Write out exactly the lines from the one holding "Light Leu31 rests" to the last line of the entries, both ends included and nothing else, without the pictures.

> Record set:
━━━━━━━━━━━━━━━━━━━━━━━━━━━━━━

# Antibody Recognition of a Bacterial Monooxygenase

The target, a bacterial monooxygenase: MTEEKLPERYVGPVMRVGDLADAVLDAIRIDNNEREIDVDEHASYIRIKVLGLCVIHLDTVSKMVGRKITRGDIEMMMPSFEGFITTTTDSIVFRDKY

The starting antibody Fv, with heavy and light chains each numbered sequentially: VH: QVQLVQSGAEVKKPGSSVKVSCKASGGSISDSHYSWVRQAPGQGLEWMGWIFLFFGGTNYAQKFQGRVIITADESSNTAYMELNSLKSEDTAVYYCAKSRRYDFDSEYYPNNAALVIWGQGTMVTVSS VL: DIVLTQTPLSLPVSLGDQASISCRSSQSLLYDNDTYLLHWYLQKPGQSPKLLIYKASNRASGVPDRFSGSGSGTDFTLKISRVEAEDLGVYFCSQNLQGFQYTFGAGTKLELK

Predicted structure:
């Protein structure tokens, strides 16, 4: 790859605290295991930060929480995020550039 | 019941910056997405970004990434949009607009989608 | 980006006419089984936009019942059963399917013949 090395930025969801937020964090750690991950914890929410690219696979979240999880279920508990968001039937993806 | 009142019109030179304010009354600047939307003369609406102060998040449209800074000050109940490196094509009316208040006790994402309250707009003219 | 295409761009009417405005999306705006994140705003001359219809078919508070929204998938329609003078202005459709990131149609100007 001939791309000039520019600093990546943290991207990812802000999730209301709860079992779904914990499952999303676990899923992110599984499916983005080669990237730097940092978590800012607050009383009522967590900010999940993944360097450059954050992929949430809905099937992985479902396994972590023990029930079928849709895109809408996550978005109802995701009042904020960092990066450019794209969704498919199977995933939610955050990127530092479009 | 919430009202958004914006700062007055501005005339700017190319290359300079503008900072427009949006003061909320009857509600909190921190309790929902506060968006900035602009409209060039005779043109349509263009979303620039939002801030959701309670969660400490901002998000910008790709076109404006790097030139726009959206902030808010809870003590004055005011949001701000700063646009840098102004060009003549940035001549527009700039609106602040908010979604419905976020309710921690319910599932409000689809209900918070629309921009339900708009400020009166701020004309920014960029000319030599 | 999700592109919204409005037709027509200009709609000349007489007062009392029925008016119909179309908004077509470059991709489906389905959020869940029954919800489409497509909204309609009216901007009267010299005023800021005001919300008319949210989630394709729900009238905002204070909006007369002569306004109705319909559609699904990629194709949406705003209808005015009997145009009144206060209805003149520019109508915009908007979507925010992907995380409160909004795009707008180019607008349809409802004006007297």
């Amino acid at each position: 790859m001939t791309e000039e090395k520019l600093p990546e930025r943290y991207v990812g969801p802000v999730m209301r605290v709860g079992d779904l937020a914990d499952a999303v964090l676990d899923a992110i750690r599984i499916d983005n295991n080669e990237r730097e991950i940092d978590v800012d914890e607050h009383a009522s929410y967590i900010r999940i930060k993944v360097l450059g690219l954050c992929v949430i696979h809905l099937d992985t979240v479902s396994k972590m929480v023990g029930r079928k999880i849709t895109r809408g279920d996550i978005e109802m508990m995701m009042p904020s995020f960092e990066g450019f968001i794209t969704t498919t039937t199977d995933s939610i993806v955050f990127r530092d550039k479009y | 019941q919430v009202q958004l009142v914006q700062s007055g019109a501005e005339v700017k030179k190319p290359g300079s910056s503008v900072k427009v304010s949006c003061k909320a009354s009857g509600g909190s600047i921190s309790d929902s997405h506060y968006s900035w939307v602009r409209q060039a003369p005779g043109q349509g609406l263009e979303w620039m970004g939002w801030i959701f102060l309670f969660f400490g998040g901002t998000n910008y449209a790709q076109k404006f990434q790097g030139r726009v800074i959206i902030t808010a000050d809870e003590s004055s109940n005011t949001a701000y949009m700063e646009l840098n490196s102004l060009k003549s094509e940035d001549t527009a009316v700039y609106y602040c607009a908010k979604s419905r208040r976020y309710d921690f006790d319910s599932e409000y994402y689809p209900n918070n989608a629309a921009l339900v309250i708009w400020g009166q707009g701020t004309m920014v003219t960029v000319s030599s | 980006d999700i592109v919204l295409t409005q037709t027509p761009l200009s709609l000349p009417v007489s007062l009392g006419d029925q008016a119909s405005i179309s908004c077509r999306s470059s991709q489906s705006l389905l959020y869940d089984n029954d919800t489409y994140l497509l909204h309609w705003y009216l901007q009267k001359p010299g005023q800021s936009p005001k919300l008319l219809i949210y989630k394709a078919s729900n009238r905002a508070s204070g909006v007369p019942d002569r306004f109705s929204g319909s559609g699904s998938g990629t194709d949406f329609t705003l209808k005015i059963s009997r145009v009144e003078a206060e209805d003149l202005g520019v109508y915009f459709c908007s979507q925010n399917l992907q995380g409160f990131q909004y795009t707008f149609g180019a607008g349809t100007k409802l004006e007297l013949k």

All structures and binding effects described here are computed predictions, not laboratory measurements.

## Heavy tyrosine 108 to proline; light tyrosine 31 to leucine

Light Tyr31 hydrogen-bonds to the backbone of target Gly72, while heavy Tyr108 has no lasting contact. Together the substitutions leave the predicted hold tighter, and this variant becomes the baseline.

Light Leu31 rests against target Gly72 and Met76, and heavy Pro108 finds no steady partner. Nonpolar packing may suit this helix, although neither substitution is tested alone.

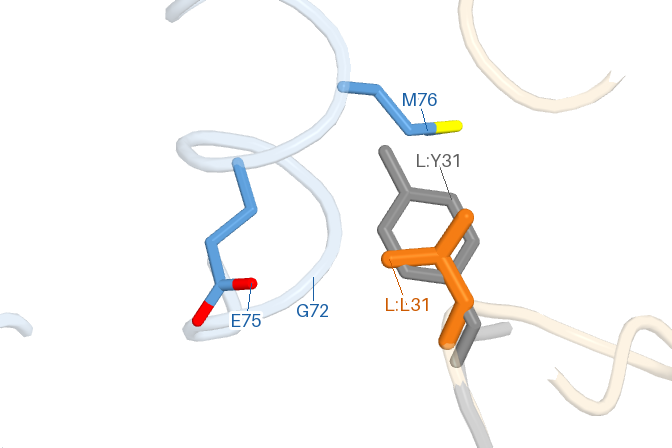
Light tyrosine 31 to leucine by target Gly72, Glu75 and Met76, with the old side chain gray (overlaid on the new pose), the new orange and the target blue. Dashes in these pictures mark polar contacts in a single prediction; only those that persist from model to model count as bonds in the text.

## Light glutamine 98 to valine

━━━━━━━━━━━━━━━━━━━━━━━━━━━━━━

> Output for this exercise:
Light Leu31 rests against target Gly72 and Met76, and heavy Pro108 finds no steady partner. Nonpolar packing may suit this helix, although neither substitution is tested alone.

Light tyrosine 31 to leucine by target Gly72, Glu75 and Met76, with the old side chain gray (overlaid on the new pose), the new orange and the target blue. Dashes in these pictures mark polar contacts in a single prediction; only those that persist from model to model count as bonds in the text.

## Light glutamine 98 to valine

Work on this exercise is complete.